◆ What the task requires
Each of the lines below must be retyped character for character.

─── Data for the task

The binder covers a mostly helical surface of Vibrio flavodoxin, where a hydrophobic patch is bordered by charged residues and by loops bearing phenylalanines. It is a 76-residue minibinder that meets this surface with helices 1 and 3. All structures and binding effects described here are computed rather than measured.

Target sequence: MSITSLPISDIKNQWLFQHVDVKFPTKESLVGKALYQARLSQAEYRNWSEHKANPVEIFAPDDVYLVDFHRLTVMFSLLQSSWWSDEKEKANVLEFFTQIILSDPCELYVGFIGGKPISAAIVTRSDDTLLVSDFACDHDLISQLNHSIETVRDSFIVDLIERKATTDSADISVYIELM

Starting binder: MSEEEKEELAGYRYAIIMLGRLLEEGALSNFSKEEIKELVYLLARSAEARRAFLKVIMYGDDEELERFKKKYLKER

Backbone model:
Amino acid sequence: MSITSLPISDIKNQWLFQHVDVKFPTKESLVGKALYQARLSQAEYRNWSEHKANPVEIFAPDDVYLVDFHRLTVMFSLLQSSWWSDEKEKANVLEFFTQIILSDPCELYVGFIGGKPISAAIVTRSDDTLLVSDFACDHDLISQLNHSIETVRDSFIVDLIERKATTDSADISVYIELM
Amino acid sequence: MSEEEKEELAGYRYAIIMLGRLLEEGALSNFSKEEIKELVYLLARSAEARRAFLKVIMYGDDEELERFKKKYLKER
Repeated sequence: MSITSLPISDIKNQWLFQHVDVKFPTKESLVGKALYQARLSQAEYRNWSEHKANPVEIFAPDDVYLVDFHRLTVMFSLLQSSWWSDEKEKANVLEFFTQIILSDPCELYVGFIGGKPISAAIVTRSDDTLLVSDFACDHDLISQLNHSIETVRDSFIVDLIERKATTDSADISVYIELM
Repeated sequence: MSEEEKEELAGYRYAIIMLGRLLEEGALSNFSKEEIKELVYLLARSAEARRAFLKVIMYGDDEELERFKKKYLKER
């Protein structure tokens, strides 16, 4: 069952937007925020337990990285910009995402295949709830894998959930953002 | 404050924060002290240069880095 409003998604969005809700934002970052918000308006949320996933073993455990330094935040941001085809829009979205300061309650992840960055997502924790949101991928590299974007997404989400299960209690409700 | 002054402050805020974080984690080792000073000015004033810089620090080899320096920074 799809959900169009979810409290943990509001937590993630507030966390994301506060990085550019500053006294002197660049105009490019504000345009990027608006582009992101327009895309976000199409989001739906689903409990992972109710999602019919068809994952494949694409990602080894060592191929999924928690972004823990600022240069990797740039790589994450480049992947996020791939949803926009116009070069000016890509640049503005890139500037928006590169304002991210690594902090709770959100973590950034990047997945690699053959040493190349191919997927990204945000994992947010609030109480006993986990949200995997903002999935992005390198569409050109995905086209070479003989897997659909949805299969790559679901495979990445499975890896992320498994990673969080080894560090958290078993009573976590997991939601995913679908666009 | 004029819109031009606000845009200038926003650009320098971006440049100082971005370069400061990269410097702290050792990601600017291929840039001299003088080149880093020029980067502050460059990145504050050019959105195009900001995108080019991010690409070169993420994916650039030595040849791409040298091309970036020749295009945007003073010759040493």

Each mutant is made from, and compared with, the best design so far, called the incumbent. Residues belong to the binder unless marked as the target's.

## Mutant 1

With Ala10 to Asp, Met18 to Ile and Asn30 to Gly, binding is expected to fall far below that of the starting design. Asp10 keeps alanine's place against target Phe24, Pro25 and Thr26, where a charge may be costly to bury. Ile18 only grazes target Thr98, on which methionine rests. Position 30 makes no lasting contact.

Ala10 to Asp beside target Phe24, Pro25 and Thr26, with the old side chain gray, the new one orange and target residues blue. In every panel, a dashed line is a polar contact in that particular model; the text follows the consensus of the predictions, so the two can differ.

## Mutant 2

──────

◆ Solved problem
The binder covers a mostly helical surface of Vibrio flavodoxin, where a hydrophobic patch is bordered by charged residues and by loops bearing phenylalanines. It is a 76-residue minibinder that meets this surface with helices 1 and 3. All structures and binding effects described here are computed rather than measured.

Target sequence: MSITSLPISDIKNQWLFQHVDVKFPTKESLVGKALYQARLSQAEYRNWSEHKANPVEIFAPDDVYLVDFHRLTVMFSLLQSSWWSDEKEKANVLEFFTQIILSDPCELYVGFIGGKPISAAIVTRSDDTLLVSDFACDHDLISQLNHSIETVRDSFIVDLIERKATTDSADISVYIELM

Starting binder: MSEEEKEELAGYRYAIIMLGRLLEEGALSNFSKEEIKELVYLLARSAEARRAFLKVIMYGDDEELERFKKKYLKER

Backbone model:
Amino acid sequence: MSITSLPISDIKNQWLFQHVDVKFPTKESLVGKALYQARLSQAEYRNWSEHKANPVEIFAPDDVYLVDFHRLTVMFSLLQSSWWSDEKEKANVLEFFTQIILSDPCELYVGFIGGKPISAAIVTRSDDTLLVSDFACDHDLISQLNHSIETVRDSFIVDLIERKATTDSADISVYIELM
Amino acid sequence: MSEEEKEELAGYRYAIIMLGRLLEEGALSNFSKEEIKELVYLLARSAEARRAFLKVIMYGDDEELERFKKKYLKER
Repeated sequence: MSITSLPISDIKNQWLFQHVDVKFPTKESLVGKALYQARLSQAEYRNWSEHKANPVEIFAPDDVYLVDFHRLTVMFSLLQSSWWSDEKEKANVLEFFTQIILSDPCELYVGFIGGKPISAAIVTRSDDTLLVSDFACDHDLISQLNHSIETVRDSFIVDLIERKATTDSADISVYIELM
Repeated sequence: MSEEEKEELAGYRYAIIMLGRLLEEGALSNFSKEEIKELVYLLARSAEARRAFLKVIMYGDDEELERFKKKYLKER
């Protein structure tokens, strides 16, 4: 069952937007925020337990990285910009995402295949709830894998959930953002 | 404050924060002290240069880095 409003998604969005809700934002970052918000308006949320996933073993455990330094935040941001085809829009979205300061309650992840960055997502924790949101991928590299974007997404989400299960209690409700 | 002054402050805020974080984690080792000073000015004033810089620090080899320096920074 799809959900169009979810409290943990509001937590993630507030966390994301506060990085550019500053006294002197660049105009490019504000345009990027608006582009992101327009895309976000199409989001739906689903409990992972109710999602019919068809994952494949694409990602080894060592191929999924928690972004823990600022240069990797740039790589994450480049992947996020791939949803926009116009070069000016890509640049503005890139500037928006590169304002991210690594902090709770959100973590950034990047997945690699053959040493190349191919997927990204945000994992947010609030109480006993986990949200995997903002999935992005390198569409050109995905086209070479003989897997659909949805299969790559679901495979990445499975890896992320498994990673969080080894560090958290078993009573976590997991939601995913679908666009 | 004029819109031009606000845009200038926003650009320098971006440049100082971005370069400061990269410097702290050792990601600017291929840039001299003088080149880093020029980067502050460059990145504050050019959105195009900001995108080019991010690409070169993420994916650039030595040849791409040298091309970036020749295009945007003073010759040493």

Each mutant is made from, and compared with, the best design so far, called the incumbent. Residues belong to the binder unless marked as the target's.

## Mutant 1

With Ala10 to Asp, Met18 to Ile and Asn30 to Gly, binding is expected to fall far below that of the starting design. Asp10 keeps alanine's place against target Phe24, Pro25 and Thr26, where a charge may be costly to bury. Ile18 only grazes target Thr98, on which methionine rests. Position 30 makes no lasting contact.

Ala10 to Asp beside target Phe24, Pro25 and Thr26, with the old side chain gray, the new one orange and target residues blue. In every panel, a dashed line is a polar contact in that particular model; the text follows the consensus of the predictions, so the two can differ.

## Mutant 2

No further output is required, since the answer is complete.